Task instructions |
Go through the data below. Pull out every line that has the word "predicted".
#### Input
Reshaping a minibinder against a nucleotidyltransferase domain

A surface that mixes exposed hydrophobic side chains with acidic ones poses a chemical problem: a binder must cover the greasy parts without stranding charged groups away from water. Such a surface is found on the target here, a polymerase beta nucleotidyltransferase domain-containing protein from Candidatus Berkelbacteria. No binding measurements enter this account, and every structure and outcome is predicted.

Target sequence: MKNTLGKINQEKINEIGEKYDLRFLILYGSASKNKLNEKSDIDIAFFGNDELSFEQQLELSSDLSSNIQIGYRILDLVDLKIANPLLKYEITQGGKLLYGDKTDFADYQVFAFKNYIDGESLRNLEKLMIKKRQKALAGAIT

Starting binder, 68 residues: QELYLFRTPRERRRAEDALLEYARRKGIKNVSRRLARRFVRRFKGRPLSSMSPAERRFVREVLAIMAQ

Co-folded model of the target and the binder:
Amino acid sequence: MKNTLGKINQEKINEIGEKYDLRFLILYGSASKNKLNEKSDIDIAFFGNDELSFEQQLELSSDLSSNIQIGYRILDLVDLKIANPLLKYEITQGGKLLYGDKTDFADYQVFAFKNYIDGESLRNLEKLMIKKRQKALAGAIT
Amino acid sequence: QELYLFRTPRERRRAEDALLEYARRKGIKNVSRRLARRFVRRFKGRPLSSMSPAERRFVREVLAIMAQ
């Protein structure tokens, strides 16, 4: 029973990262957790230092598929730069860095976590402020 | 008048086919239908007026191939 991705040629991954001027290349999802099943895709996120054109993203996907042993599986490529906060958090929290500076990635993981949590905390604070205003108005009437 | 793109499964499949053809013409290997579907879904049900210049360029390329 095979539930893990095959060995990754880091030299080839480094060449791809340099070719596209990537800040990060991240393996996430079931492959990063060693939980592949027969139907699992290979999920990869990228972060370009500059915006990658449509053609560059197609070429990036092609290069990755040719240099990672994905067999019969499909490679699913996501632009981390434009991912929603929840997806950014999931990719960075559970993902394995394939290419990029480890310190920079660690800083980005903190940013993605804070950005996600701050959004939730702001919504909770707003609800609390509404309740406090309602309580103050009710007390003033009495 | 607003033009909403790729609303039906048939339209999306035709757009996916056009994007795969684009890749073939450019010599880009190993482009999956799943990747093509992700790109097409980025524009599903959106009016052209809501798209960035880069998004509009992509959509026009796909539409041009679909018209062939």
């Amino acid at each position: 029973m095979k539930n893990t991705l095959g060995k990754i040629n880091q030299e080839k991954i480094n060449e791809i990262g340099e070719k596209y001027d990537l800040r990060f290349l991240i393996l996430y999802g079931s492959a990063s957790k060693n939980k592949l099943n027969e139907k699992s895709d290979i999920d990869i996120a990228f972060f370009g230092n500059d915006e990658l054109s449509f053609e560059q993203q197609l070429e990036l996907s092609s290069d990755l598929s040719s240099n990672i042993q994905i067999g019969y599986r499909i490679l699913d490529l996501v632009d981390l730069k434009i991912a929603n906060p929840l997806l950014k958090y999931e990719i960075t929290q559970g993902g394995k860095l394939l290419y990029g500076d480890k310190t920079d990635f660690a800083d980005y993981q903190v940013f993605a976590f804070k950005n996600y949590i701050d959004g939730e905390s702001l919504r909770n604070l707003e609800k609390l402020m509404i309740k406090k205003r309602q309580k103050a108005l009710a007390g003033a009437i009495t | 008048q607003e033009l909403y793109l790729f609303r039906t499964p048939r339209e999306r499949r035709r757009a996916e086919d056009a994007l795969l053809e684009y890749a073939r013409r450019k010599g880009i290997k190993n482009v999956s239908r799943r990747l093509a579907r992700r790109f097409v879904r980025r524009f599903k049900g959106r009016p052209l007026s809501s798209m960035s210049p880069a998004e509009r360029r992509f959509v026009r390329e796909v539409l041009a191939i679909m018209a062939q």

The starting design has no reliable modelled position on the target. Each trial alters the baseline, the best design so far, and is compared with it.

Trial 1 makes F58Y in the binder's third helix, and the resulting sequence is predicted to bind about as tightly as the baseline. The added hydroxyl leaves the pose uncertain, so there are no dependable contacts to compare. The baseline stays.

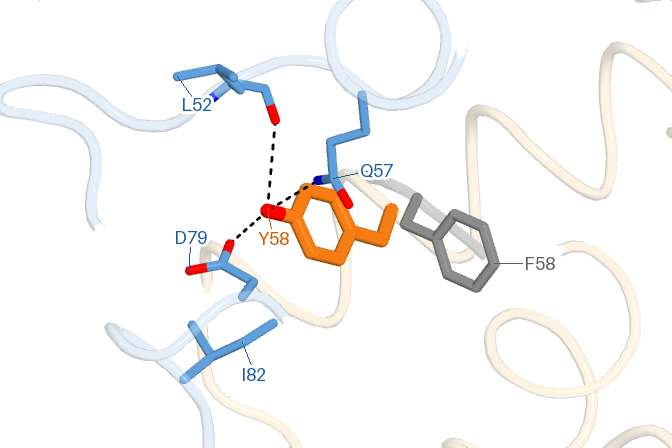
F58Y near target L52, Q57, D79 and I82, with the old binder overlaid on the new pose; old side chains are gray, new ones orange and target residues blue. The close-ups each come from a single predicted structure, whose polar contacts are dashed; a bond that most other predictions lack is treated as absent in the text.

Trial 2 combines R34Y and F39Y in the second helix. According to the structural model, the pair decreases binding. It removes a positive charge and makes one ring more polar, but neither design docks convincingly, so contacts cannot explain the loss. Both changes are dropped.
########
Solution for this exercise |
A surface that mixes exposed hydrophobic side chains with acidic ones poses a chemical problem: a binder must cover the greasy parts without stranding charged groups away from water. Such a surface is found on the target here, a polymerase beta nucleotidyltransferase domain-containing protein from Candidatus Berkelbacteria. No binding measurements enter this account, and every structure and outcome is predicted.
Trial 1 makes F58Y in the binder's third helix, and the resulting sequence is predicted to bind about as tightly as the baseline. The added hydroxyl leaves the pose uncertain, so there are no dependable contacts to compare. The baseline stays.
F58Y near target L52, Q57, D79 and I82, with the old binder overlaid on the new pose; old side chains are gray, new ones orange and target residues blue. The close-ups each come from a single predicted structure, whose polar contacts are dashed; a bond that most other predictions lack is treated as absent in the text.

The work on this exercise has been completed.